Items from a data source:
--

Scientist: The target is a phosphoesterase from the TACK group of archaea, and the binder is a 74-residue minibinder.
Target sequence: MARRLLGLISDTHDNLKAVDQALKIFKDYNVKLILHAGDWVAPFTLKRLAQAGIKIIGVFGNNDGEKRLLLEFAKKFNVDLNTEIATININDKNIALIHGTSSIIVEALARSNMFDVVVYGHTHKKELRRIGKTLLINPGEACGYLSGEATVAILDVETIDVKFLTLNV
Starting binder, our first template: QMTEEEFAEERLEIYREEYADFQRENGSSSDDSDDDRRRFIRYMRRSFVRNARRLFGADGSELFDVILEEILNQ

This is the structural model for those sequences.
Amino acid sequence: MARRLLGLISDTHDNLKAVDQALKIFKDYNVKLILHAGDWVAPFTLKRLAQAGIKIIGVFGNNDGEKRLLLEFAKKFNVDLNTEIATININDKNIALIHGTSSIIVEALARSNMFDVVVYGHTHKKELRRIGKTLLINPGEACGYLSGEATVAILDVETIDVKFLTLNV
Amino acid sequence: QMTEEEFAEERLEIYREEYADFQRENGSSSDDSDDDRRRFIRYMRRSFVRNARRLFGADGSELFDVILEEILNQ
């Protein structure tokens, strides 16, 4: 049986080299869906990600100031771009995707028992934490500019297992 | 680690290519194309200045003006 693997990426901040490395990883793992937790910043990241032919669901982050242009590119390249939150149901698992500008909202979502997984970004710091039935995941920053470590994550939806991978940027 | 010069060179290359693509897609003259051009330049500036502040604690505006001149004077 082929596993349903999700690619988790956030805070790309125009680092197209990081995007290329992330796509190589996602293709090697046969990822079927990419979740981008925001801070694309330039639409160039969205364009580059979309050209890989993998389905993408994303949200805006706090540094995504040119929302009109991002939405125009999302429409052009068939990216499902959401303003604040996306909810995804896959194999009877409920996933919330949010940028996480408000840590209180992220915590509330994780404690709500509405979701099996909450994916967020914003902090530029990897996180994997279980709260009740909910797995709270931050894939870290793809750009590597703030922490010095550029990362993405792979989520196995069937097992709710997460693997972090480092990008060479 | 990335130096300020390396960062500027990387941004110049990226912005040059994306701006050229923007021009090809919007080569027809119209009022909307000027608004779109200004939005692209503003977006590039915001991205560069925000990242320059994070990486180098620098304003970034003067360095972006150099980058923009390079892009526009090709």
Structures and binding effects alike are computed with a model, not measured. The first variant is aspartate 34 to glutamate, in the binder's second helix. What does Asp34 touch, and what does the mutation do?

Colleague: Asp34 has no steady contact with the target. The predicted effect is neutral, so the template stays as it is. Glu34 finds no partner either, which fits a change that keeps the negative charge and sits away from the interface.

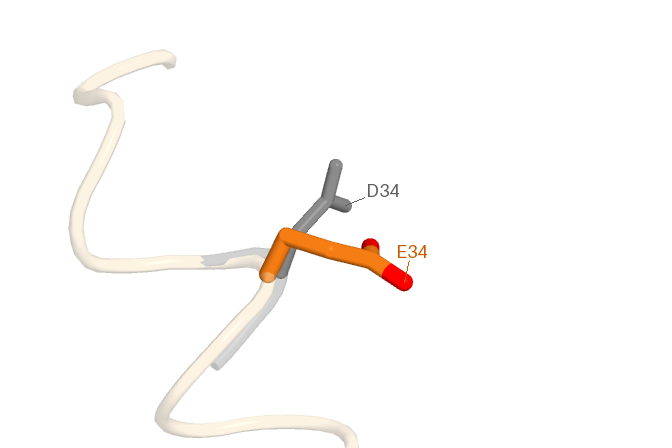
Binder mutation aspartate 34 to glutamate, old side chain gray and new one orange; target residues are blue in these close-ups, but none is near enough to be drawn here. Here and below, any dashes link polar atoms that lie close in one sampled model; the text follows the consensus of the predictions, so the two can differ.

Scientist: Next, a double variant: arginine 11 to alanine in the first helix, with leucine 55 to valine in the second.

--

Scan the entries above and show each line that contains the word "with".

Structures and binding effects alike are computed with a model, not measured. The first variant is aspartate 34 to glutamate, in the binder's second helix. What does Asp34 touch, and what does the mutation do?
Colleague: Asp34 has no steady contact with the target. The predicted effect is neutral, so the template stays as it is. Glu34 finds no partner either, which fits a change that keeps the negative charge and sits away from the interface.
Scientist: Next, a double variant: arginine 11 to alanine in the first helix, with leucine 55 to valine in the second.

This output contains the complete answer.